• Illinois let $5 billion of bills go unpaid.
• Minnesota is delaying corporate and sales-tax refunds, postponing school and medical aid and setting up a $600 million bank line of credit.
• New Jersey is planning to refinance about $250 million of general-obligation bonds to push $202.5 million of debt-service costs into future fiscal years.
• Illinois, is selling $900 million of bonds for capital projects this week.
• 22 states put staff on temporary leave.
• Arizona sold its House of Representatives and Senate buildings.
• California solicited bids for 11 of its office complexes.
• Delaware saved $29,000 by eliminating flowers at the state psychiatric hospital and health department.

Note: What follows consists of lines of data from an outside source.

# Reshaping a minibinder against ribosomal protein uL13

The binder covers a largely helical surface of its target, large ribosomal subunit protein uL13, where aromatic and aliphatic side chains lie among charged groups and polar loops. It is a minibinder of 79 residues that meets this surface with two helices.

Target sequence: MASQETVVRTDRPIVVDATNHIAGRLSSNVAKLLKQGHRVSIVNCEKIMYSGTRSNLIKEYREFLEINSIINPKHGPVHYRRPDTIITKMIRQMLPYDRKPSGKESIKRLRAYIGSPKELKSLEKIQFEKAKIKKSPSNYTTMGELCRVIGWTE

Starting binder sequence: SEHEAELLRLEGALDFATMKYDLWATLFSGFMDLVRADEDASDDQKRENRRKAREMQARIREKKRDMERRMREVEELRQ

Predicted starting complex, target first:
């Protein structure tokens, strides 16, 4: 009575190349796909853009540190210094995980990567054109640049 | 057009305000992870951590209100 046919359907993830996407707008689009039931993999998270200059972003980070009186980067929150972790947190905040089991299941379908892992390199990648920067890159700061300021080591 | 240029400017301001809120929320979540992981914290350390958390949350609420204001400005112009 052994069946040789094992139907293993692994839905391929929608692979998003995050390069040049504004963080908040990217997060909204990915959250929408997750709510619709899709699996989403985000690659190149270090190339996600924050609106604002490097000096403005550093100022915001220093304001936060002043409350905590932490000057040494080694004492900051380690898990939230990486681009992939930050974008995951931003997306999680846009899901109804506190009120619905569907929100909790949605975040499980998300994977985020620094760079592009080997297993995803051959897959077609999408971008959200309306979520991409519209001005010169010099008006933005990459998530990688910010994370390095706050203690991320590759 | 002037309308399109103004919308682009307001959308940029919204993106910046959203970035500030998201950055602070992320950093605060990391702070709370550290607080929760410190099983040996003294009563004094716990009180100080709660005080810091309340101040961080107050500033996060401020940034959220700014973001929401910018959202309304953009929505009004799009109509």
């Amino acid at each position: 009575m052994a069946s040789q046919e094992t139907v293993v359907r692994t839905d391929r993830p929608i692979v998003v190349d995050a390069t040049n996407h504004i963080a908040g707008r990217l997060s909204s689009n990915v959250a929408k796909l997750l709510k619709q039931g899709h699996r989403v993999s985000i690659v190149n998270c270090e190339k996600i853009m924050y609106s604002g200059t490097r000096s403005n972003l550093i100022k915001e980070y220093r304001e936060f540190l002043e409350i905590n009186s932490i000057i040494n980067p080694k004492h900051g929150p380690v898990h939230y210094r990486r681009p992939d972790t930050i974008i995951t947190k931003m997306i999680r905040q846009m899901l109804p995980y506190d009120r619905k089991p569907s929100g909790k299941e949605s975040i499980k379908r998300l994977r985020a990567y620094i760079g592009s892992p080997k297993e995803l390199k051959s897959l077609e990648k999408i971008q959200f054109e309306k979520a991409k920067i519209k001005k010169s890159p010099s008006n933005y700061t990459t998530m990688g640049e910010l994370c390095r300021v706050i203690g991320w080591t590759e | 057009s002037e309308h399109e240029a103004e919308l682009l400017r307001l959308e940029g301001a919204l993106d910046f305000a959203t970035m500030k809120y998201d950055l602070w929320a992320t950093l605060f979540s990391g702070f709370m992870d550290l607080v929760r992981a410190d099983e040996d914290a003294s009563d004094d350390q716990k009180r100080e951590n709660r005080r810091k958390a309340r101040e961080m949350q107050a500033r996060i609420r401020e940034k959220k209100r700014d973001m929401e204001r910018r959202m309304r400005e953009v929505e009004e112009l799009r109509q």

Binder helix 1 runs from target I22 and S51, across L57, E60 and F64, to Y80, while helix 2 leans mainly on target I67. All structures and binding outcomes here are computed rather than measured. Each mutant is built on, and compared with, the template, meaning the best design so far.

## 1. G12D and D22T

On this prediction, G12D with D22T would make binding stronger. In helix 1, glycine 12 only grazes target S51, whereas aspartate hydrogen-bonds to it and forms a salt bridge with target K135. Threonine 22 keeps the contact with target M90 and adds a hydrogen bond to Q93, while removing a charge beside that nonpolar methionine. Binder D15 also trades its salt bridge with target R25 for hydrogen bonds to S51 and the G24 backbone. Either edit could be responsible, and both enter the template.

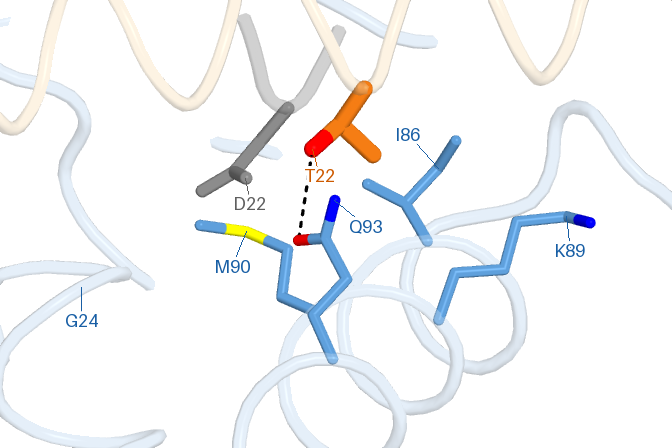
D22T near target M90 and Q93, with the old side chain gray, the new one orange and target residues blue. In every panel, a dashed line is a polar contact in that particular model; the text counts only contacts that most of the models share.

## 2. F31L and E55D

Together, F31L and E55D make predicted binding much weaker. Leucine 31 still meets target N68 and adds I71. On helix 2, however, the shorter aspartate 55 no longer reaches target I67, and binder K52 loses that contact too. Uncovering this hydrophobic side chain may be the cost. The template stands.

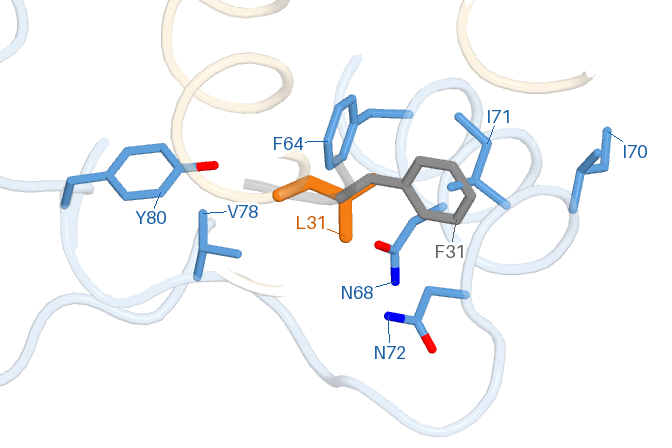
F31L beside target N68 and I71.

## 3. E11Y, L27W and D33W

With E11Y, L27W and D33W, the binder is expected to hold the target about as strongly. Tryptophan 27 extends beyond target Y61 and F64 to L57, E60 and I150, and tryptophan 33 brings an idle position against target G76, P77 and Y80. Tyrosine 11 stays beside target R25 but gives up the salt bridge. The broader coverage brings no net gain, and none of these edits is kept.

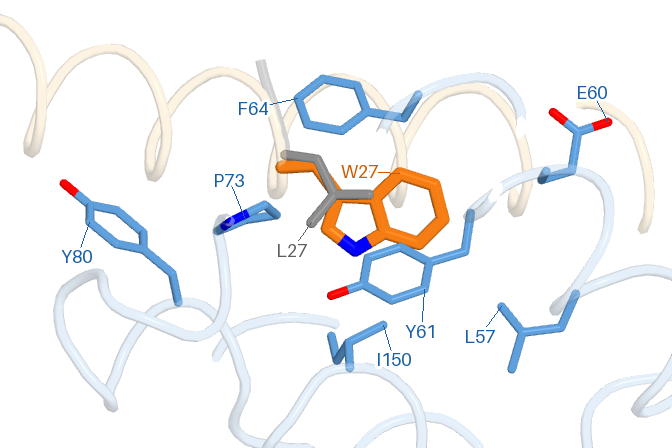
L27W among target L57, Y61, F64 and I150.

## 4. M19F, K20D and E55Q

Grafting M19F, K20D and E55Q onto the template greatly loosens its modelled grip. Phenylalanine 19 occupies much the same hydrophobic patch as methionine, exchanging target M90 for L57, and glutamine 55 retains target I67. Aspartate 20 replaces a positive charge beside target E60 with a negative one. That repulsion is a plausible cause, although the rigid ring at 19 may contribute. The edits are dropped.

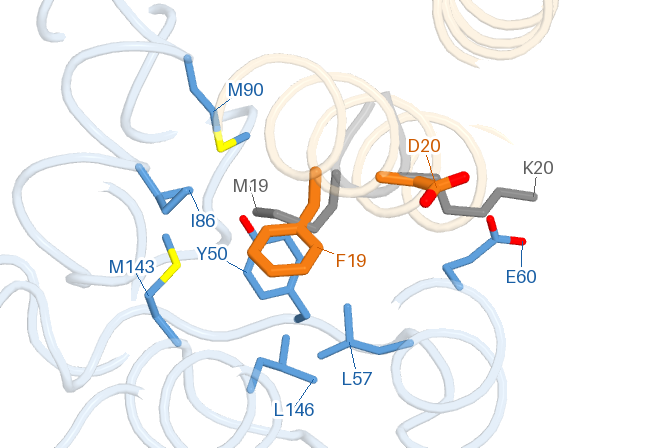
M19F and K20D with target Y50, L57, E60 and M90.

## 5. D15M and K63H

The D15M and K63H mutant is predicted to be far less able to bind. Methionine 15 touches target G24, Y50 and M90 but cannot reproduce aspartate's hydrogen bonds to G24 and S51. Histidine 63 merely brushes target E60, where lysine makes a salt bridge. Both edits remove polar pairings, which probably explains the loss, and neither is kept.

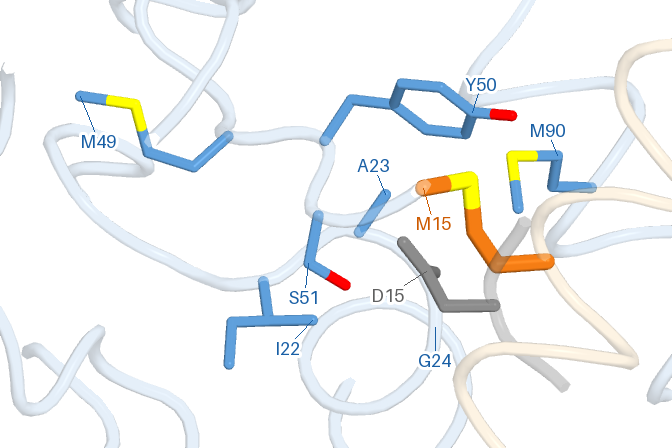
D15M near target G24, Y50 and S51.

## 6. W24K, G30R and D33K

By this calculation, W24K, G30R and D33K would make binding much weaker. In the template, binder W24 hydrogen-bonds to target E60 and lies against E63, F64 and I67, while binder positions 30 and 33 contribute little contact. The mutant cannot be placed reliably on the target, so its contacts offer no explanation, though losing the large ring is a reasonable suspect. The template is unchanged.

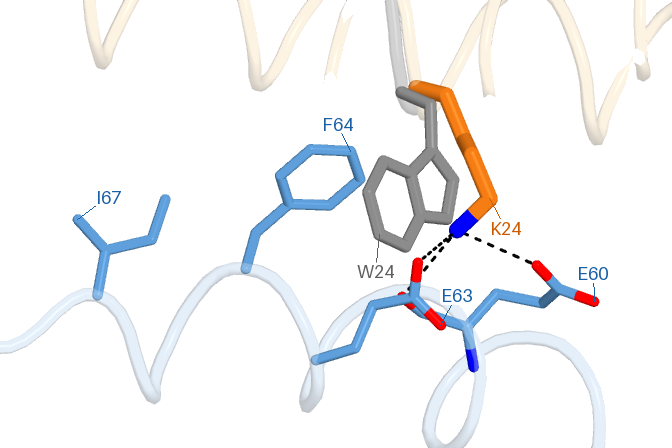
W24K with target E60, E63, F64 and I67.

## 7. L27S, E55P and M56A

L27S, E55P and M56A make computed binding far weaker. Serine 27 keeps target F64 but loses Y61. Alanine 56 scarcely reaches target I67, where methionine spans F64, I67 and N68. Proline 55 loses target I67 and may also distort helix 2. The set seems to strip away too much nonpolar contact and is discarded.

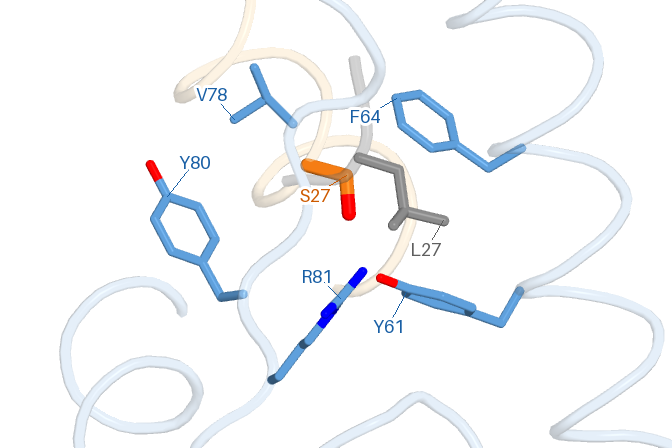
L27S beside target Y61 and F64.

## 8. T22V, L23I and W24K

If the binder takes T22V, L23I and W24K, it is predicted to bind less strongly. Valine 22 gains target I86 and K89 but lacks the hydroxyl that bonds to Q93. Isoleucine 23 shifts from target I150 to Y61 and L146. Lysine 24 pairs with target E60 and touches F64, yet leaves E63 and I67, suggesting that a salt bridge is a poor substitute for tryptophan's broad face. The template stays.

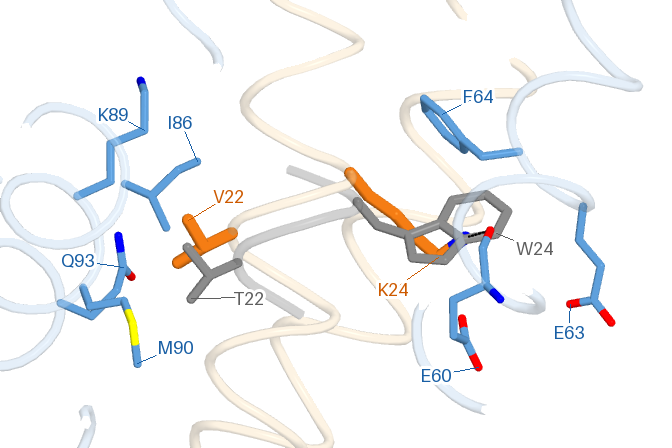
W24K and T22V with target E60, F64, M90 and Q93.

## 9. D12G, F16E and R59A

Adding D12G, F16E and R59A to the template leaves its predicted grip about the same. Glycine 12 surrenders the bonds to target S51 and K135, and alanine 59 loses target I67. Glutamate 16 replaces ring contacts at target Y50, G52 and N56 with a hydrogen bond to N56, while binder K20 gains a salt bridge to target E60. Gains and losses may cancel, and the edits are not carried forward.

• California Governor Arnold Schwarzenegger, facing a $19 billion budget deficit for the year that began this month, is trying to force 200,000 state workers onto minimum wages temporarily.
All of those half-assed measures assume the economy is going to get better later this year. Instead I suggest states should expect a Second-Half Housing and Durable Goods Crash.
California alone is $19 billion in the hole and that is after California enacted a temporary 1 percentage point increase in the sales tax rate (expected to generate about $4.5 billion in fiscal 2010) and after it accelerated income tax collection.
It is also after patching a $24 billion hole earlier in the year.
Literally no state is remotely prepared for the second-half tsunami coming down the pike.
Aren't these Democrat policies great? Like open borders, limitless welfare and public sector unions that control government spending priorities?
Oh, and trial lawyers. Can't forget the trial lawyers!